## Work task
Print exactly the lines below between the line holding "16, 4: 959950920055999106390293979207924020009883297929698509" and the line holding "## 1. Glu56 and Phe73", inclusive, and nothing more.

Data records
--

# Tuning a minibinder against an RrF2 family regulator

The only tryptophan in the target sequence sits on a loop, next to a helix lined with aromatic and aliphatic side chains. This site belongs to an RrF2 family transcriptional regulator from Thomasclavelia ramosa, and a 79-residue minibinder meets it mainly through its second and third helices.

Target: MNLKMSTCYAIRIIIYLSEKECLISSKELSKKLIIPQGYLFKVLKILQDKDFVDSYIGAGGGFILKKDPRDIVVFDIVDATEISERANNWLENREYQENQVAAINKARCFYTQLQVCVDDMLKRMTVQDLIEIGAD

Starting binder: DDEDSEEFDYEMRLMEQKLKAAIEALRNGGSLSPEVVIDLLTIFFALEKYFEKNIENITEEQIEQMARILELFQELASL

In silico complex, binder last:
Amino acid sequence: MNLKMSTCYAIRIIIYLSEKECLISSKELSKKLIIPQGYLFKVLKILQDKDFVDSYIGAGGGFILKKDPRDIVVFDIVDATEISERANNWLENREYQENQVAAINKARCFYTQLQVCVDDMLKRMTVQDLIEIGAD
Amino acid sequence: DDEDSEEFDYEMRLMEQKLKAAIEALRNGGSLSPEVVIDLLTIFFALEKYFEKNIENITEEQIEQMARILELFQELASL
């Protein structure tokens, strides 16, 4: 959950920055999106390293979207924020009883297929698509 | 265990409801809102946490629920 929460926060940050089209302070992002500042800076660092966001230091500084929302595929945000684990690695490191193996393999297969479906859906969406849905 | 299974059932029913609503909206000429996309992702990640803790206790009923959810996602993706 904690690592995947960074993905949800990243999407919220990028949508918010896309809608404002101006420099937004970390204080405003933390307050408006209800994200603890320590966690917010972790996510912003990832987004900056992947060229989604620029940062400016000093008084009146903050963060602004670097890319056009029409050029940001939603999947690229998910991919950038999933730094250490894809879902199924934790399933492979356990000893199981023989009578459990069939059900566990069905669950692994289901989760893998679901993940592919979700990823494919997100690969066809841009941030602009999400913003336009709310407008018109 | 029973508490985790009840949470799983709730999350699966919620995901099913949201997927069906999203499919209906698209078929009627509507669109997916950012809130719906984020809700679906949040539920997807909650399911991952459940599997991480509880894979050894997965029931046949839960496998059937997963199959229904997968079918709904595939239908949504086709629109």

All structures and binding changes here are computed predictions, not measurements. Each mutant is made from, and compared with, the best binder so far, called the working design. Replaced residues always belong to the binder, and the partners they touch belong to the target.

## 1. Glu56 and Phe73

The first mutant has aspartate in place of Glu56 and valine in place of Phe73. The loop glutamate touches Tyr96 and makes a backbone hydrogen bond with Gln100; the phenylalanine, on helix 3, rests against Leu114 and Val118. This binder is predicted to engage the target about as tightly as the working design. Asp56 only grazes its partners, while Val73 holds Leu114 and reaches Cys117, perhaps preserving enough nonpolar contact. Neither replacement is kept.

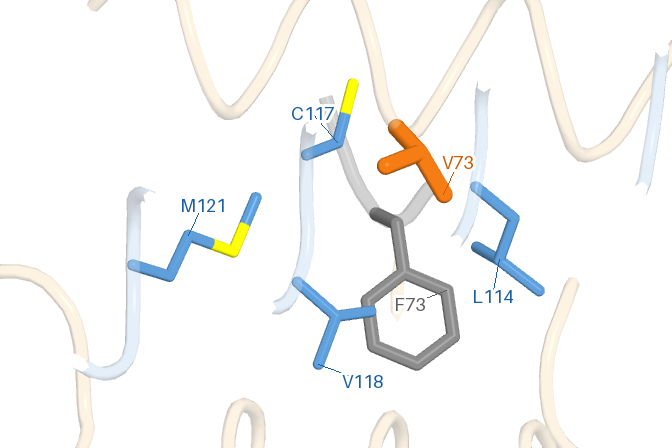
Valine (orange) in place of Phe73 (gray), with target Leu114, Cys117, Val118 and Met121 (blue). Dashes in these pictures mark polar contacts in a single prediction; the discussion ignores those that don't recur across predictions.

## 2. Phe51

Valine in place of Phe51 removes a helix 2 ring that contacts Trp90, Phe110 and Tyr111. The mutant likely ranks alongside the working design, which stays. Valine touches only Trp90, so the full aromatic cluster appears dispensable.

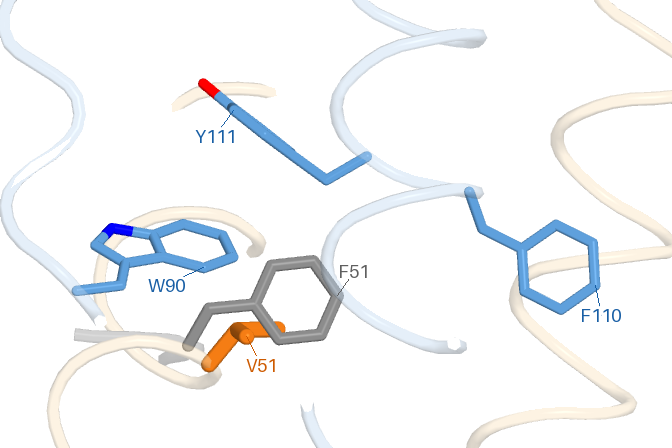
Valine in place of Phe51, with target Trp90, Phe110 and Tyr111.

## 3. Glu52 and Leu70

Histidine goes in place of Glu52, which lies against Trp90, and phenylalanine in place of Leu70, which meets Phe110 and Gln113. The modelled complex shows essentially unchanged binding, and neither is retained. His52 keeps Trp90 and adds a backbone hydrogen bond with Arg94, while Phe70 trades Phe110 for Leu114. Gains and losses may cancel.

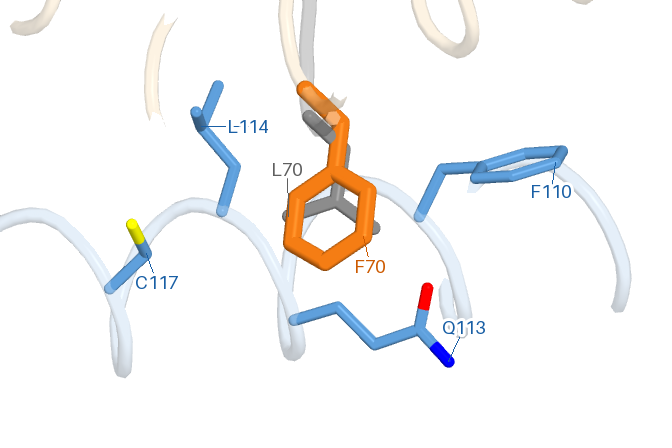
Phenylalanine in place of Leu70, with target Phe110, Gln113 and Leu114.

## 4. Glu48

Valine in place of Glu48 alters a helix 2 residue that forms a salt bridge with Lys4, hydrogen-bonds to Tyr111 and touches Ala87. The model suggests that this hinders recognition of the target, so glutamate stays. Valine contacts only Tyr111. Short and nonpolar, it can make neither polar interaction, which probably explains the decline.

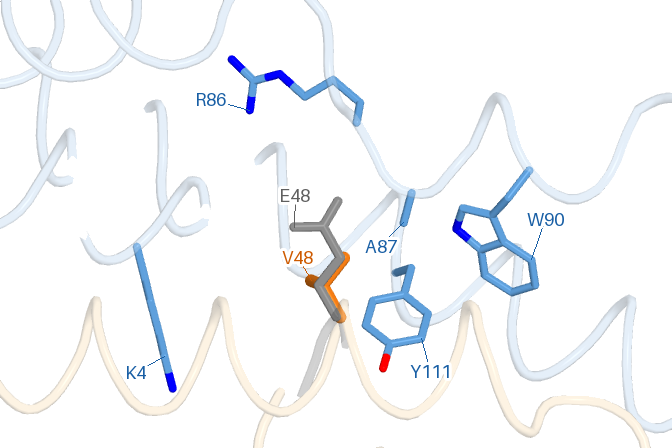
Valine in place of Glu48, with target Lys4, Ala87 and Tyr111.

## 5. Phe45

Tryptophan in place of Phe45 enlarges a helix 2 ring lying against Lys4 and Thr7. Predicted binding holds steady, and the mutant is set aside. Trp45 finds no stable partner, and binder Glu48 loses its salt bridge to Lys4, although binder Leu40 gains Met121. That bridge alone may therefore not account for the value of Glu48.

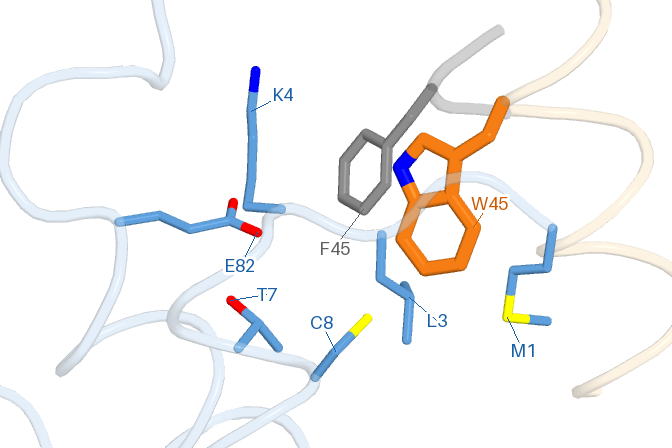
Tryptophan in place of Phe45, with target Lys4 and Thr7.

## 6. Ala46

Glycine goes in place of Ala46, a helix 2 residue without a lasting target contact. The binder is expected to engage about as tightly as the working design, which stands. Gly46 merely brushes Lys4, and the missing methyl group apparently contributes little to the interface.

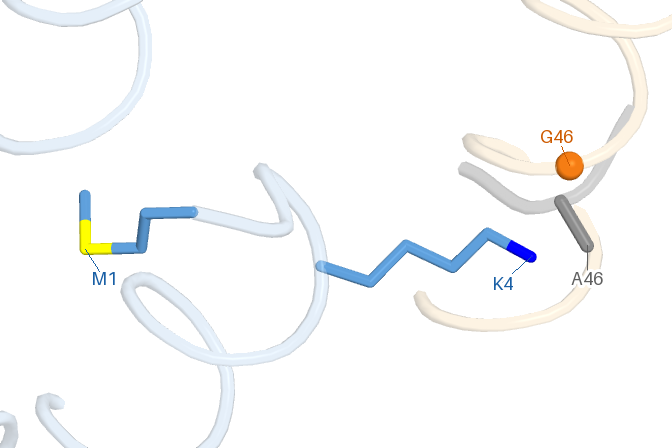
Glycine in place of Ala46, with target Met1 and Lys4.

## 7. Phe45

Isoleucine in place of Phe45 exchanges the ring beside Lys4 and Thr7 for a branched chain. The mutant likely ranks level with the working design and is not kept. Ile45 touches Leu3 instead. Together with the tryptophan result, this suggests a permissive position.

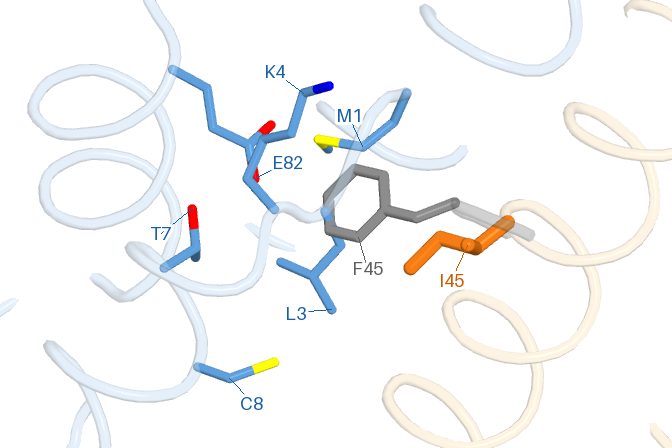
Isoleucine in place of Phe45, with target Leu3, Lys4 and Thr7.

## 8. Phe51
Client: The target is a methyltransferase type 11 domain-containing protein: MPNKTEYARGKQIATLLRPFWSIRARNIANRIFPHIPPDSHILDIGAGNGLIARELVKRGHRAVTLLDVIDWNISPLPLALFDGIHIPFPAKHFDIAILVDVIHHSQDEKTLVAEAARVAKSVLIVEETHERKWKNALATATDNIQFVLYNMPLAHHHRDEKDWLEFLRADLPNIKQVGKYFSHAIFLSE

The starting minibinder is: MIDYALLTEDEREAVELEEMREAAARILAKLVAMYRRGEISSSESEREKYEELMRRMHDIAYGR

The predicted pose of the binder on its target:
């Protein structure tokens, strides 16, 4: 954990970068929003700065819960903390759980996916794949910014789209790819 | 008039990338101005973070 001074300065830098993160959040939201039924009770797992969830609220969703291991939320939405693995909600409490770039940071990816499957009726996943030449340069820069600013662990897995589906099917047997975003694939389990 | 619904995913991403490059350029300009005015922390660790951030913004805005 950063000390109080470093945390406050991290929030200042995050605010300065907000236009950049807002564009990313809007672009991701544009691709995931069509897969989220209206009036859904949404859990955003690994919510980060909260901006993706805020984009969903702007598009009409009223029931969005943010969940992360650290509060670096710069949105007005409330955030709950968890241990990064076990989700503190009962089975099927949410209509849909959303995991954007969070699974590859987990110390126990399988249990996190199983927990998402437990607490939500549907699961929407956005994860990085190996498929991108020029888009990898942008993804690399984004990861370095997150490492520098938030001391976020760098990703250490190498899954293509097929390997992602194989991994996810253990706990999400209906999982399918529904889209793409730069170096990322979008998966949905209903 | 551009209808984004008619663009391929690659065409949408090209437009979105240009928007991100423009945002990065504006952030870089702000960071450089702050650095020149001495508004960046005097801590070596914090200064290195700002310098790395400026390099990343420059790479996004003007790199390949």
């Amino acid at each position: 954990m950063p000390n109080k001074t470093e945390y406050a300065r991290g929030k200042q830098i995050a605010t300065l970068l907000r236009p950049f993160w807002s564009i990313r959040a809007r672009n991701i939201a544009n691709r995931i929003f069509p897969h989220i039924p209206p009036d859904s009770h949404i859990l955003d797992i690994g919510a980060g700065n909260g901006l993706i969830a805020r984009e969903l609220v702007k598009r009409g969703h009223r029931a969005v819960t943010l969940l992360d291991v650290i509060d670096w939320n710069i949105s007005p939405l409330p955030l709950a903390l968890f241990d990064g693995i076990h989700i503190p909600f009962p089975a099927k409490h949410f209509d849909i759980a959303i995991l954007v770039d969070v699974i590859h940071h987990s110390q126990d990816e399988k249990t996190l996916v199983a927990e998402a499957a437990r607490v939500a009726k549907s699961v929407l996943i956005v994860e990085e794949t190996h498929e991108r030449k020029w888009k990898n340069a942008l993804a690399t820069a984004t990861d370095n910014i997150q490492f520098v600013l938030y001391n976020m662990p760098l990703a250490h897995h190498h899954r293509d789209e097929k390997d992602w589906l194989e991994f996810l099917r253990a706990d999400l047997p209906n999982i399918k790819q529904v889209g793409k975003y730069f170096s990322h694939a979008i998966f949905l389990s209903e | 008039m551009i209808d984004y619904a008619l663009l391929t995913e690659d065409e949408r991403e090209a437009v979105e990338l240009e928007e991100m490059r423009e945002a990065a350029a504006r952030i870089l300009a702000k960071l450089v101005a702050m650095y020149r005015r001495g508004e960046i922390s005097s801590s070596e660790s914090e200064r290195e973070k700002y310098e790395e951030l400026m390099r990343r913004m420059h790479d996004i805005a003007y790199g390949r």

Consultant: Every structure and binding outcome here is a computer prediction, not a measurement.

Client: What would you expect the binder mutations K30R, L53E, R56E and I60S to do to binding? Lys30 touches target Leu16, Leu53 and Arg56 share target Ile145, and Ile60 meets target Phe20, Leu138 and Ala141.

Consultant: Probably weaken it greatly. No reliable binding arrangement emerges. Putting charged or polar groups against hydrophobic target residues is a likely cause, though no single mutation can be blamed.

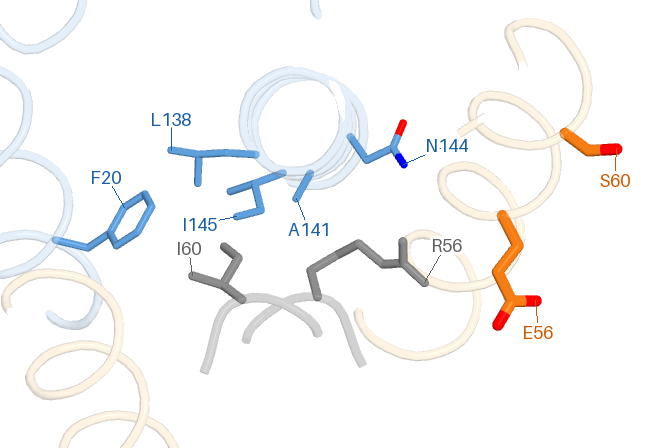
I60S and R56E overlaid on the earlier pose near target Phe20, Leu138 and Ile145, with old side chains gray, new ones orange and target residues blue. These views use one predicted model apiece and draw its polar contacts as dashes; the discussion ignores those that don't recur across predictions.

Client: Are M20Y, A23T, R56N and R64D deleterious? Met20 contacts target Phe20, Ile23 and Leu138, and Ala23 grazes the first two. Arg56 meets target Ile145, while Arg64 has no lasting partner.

--

## Answer to this problem
């Protein structure tokens, strides 16, 4: 959950920055999106390293979207924020009883297929698509 | 265990409801809102946490629920 929460926060940050089209302070992002500042800076660092966001230091500084929302595929945000684990690695490191193996393999297969479906859906969406849905 | 299974059932029913609503909206000429996309992702990640803790206790009923959810996602993706 904690690592995947960074993905949800990243999407919220990028949508918010896309809608404002101006420099937004970390204080405003933390307050408006209800994200603890320590966690917010972790996510912003990832987004900056992947060229989604620029940062400016000093008084009146903050963060602004670097890319056009029409050029940001939603999947690229998910991919950038999933730094250490894809879902199924934790399933492979356990000893199981023989009578459990069939059900566990069905669950692994289901989760893998679901993940592919979700990823494919997100690969066809841009941030602009999400913003336009709310407008018109 | 029973508490985790009840949470799983709730999350699966919620995901099913949201997927069906999203499919209906698209078929009627509507669109997916950012809130719906984020809700679906949040539920997807909650399911991952459940599997991480509880894979050894997965029931046949839960496998059937997963199959229904997968079918709904595939239908949504086709629109």

All structures and binding changes here are computed predictions, not measurements. Each mutant is made from, and compared with, the best binder so far, called the working design. Replaced residues always belong to the binder, and the partners they touch belong to the target.

## 1. Glu56 and Phe73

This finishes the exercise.